** Required work **
The word "type" marks the lines to find; copy every such line from the data below.

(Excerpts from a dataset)
---+---
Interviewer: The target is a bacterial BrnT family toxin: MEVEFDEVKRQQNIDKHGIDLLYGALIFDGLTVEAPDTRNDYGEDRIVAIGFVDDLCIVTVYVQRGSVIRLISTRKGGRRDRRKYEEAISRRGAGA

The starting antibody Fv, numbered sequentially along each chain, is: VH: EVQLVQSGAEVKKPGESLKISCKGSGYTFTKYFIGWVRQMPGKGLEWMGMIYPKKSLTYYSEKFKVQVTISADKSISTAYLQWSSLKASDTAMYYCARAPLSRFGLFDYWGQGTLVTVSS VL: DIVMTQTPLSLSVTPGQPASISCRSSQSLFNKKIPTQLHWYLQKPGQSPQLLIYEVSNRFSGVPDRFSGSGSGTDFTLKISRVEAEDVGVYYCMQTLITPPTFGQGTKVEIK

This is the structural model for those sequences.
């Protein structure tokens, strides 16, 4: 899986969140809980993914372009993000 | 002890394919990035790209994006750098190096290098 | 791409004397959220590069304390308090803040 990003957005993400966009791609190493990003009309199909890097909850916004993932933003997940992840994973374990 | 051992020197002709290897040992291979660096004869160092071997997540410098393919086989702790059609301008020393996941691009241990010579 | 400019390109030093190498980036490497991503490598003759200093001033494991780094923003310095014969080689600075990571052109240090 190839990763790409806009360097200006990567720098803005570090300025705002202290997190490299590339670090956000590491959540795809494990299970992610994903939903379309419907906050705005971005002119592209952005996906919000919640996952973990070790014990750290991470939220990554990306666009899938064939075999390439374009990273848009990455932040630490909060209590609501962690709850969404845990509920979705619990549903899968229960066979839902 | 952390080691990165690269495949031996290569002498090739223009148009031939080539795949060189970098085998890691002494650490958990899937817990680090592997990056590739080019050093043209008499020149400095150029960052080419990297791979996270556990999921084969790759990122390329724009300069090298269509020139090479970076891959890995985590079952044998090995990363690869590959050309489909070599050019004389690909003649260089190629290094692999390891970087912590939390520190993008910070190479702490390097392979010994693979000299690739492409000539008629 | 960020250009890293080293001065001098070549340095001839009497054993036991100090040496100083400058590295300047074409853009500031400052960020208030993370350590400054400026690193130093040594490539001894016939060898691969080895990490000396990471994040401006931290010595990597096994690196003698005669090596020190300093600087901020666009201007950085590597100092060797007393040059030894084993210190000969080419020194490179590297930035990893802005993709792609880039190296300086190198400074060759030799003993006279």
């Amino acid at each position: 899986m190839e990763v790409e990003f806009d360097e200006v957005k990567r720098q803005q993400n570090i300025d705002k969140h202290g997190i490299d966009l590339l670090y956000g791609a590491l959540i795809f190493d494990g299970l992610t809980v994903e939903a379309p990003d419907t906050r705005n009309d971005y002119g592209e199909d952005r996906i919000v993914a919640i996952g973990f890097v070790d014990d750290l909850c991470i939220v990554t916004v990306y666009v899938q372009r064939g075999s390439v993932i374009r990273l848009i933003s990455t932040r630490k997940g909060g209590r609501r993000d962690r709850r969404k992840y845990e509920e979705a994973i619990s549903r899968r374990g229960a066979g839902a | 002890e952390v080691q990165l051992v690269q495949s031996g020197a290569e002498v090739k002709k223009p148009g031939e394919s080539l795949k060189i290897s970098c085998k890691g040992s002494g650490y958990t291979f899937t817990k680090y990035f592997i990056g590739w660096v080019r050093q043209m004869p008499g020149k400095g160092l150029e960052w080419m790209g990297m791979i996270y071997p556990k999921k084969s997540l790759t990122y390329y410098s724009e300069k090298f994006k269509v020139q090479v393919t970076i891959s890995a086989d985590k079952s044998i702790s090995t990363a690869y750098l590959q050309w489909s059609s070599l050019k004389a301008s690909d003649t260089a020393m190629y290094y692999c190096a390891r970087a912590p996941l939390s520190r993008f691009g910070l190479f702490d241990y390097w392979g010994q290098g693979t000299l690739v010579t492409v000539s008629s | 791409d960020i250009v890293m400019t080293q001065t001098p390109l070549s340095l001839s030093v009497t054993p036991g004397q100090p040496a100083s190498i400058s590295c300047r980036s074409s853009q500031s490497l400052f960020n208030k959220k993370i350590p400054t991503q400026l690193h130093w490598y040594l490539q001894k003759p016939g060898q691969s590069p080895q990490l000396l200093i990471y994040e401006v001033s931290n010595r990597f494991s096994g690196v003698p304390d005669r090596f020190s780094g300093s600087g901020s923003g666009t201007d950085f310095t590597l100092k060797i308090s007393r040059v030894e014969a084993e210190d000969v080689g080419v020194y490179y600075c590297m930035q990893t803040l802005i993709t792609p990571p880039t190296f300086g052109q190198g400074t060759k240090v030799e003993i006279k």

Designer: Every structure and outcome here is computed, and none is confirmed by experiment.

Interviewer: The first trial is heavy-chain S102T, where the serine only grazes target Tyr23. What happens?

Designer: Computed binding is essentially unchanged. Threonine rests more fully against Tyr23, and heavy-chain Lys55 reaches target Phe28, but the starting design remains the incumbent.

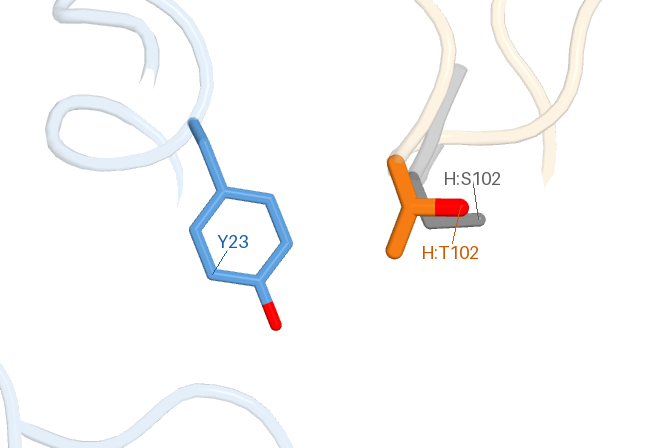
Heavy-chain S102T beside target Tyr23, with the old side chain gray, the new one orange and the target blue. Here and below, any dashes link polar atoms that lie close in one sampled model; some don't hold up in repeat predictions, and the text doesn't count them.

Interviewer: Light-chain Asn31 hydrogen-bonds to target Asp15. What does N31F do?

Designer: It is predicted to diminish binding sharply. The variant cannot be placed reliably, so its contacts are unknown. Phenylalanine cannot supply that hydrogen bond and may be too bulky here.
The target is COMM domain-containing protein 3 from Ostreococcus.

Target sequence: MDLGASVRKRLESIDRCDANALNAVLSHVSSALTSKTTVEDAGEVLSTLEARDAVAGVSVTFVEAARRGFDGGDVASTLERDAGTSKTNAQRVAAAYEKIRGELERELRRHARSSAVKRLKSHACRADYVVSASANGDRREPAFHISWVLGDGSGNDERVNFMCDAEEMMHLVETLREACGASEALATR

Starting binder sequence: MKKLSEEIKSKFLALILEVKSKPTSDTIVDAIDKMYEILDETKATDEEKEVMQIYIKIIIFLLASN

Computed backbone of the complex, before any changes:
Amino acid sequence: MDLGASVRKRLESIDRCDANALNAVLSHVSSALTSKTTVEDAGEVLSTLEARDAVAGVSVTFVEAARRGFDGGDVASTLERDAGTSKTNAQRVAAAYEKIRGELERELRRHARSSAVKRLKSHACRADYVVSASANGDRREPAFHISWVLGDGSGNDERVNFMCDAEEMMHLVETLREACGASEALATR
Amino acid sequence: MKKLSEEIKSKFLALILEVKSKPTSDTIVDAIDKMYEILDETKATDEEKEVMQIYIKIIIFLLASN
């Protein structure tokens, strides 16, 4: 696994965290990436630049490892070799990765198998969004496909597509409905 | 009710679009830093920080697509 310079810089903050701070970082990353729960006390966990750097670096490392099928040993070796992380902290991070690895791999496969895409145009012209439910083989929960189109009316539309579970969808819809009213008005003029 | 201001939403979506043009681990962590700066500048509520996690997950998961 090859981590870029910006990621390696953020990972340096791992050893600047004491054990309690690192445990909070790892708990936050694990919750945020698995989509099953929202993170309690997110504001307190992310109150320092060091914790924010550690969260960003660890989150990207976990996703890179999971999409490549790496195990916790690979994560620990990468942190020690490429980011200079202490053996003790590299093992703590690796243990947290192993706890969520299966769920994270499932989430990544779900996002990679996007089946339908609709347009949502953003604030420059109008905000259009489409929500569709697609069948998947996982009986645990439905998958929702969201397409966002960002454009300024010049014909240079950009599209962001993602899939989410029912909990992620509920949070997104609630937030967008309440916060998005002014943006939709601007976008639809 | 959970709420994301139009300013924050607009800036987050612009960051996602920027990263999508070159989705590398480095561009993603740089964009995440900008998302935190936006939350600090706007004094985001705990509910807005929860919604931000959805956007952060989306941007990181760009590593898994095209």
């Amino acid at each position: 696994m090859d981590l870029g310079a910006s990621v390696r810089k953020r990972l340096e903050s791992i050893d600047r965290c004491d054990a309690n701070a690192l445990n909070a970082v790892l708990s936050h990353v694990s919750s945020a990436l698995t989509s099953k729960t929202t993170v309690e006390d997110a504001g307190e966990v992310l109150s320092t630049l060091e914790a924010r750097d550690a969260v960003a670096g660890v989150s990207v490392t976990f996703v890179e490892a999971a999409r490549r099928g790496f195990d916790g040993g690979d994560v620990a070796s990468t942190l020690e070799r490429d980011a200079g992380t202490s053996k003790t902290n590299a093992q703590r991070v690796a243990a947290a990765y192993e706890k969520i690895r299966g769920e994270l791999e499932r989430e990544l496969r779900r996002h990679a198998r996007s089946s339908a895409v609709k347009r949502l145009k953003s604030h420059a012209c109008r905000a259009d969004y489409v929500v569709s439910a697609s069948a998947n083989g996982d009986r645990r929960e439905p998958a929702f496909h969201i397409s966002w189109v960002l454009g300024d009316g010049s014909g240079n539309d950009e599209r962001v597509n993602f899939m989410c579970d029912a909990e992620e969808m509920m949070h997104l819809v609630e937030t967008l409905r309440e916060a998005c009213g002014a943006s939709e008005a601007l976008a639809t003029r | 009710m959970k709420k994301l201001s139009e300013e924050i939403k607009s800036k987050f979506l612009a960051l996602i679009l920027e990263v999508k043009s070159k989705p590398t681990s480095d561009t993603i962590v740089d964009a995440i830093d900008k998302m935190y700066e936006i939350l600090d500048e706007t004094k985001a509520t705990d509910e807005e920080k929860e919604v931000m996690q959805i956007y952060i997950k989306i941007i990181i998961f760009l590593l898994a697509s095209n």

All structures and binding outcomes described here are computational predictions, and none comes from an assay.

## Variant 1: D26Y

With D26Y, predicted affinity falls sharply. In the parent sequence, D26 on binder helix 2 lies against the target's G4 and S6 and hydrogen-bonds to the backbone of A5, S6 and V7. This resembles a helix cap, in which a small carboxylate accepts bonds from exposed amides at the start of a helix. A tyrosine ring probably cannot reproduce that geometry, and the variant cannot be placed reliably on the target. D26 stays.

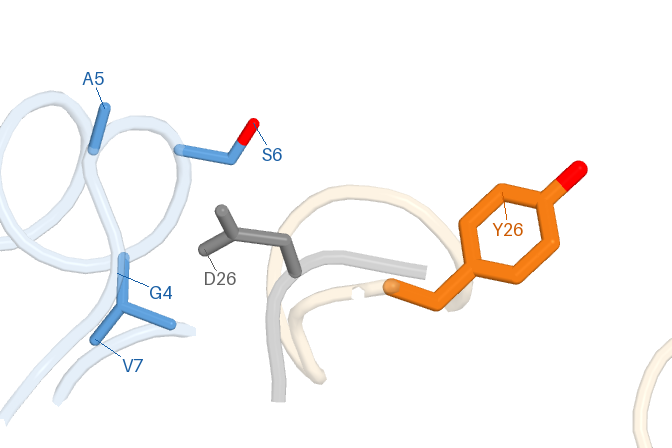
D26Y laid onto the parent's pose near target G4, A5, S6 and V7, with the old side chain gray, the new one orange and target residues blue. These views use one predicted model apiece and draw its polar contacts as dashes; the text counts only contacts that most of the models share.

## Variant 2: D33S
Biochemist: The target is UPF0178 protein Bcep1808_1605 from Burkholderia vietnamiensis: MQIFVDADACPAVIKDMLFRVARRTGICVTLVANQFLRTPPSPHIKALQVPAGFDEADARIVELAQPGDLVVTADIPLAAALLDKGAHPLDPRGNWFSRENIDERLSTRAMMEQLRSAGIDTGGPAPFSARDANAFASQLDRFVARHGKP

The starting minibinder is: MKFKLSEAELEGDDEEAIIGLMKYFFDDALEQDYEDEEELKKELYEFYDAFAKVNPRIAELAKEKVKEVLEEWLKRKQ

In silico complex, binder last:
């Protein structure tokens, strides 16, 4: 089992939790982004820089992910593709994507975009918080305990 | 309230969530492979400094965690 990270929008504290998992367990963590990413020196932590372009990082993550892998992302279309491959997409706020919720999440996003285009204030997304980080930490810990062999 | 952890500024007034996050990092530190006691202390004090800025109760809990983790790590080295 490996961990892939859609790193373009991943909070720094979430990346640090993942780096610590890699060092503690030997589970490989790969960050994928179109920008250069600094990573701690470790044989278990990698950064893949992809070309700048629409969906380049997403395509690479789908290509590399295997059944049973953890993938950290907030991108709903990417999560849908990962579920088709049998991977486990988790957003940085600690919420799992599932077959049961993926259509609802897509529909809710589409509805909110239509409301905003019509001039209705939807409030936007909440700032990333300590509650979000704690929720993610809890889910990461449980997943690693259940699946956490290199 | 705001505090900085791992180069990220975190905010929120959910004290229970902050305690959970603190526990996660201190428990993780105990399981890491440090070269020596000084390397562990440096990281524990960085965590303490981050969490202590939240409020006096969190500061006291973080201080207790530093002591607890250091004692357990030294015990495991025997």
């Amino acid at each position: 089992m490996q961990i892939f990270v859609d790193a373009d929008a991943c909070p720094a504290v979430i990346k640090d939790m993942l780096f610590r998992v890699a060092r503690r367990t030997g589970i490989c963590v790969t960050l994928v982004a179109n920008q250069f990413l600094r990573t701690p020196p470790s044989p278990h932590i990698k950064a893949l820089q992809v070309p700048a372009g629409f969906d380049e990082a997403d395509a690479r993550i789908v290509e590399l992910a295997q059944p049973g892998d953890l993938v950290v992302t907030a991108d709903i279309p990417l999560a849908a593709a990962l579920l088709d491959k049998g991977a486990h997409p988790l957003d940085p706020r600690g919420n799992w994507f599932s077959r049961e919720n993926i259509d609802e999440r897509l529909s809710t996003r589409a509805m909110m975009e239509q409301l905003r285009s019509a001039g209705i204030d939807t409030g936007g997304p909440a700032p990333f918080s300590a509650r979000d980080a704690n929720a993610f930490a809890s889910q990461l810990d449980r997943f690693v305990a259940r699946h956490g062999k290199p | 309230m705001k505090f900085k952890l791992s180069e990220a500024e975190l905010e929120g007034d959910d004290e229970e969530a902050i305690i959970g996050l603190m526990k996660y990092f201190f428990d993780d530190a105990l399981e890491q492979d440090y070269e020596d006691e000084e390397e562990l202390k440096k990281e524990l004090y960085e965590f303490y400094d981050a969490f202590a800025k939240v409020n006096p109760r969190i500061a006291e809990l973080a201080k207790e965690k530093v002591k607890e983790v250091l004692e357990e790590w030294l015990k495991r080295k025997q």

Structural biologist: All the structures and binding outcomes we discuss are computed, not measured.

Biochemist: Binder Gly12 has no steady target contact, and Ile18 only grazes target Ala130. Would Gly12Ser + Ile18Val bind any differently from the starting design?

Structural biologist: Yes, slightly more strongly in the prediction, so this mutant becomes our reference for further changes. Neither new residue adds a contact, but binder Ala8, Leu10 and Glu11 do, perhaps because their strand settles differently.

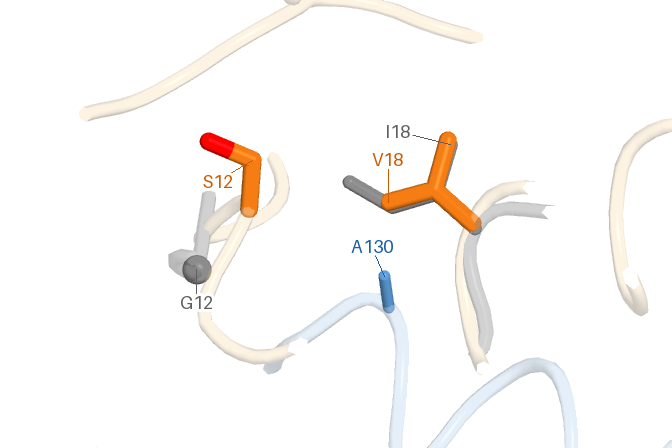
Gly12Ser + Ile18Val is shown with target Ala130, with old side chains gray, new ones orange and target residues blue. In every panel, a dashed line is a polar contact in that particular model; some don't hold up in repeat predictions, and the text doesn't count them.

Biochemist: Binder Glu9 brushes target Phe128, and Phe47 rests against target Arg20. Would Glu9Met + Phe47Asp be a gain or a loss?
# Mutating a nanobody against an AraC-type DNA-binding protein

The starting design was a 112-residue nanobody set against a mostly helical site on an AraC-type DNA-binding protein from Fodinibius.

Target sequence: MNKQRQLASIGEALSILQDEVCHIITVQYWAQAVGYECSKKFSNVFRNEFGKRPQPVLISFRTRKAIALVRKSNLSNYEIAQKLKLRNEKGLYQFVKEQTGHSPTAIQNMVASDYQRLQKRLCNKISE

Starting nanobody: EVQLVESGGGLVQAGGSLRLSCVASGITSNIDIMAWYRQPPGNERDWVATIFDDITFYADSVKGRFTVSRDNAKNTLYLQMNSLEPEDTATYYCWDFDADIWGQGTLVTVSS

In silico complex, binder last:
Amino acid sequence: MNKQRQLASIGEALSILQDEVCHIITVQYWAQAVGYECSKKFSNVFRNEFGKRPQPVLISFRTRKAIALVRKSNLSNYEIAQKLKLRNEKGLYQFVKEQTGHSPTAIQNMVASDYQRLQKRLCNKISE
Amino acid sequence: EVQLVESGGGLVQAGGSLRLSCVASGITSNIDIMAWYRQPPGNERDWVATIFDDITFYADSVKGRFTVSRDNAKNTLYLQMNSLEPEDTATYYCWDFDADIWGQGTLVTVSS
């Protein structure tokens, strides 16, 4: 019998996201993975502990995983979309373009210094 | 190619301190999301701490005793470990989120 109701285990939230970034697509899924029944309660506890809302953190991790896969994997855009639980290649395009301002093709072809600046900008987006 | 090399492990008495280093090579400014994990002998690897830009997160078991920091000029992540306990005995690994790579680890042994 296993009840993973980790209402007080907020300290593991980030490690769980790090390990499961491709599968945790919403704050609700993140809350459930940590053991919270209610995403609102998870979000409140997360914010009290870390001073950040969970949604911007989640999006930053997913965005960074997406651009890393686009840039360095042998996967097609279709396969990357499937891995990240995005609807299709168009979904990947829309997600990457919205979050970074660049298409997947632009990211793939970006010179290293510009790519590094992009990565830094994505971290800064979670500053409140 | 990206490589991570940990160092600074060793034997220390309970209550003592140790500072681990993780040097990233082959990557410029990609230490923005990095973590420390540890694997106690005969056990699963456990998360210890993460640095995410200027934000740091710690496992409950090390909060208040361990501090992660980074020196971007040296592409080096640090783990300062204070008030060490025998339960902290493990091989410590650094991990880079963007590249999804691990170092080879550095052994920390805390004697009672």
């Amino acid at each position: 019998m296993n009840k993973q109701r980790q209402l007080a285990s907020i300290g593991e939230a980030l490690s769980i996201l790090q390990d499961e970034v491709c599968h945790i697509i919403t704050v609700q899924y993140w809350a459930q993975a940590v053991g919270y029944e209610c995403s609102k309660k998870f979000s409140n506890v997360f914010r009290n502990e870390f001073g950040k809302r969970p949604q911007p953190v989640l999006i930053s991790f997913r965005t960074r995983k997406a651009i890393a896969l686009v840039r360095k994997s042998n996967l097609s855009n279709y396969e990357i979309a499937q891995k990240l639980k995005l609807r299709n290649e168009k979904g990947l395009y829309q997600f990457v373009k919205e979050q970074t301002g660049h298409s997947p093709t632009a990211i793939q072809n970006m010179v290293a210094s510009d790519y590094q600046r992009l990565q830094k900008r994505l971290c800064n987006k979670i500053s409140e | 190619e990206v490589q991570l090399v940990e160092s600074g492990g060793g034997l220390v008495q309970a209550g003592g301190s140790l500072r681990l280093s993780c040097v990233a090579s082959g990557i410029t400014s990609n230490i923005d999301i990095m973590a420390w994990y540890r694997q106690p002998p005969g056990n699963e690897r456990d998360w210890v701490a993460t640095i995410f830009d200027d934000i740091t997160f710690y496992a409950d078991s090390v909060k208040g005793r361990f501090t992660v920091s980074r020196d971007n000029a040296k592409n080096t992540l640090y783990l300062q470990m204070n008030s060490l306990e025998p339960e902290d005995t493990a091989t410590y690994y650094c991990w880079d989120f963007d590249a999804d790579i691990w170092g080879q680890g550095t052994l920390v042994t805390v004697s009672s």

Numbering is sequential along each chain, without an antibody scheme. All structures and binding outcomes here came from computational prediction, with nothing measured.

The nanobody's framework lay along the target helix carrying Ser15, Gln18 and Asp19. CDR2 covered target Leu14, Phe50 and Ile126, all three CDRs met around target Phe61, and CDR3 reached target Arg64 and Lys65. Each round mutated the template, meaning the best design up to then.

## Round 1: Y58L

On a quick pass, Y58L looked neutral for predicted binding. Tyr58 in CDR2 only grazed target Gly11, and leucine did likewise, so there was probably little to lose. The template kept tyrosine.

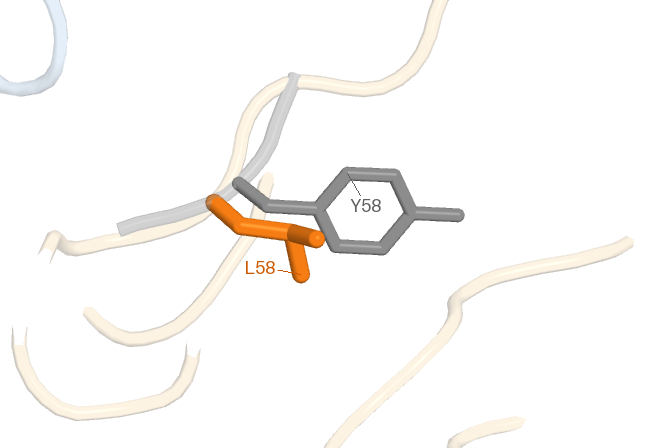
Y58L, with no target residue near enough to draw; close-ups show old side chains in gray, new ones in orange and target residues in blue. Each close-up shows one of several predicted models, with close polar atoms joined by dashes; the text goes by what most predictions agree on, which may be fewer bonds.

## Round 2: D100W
---+---
** Answer box **
# Mutating a nanobody against an AraC-type DNA-binding protein
The starting design was a 112-residue nanobody set against a mostly helical site on an AraC-type DNA-binding protein from Fodinibius.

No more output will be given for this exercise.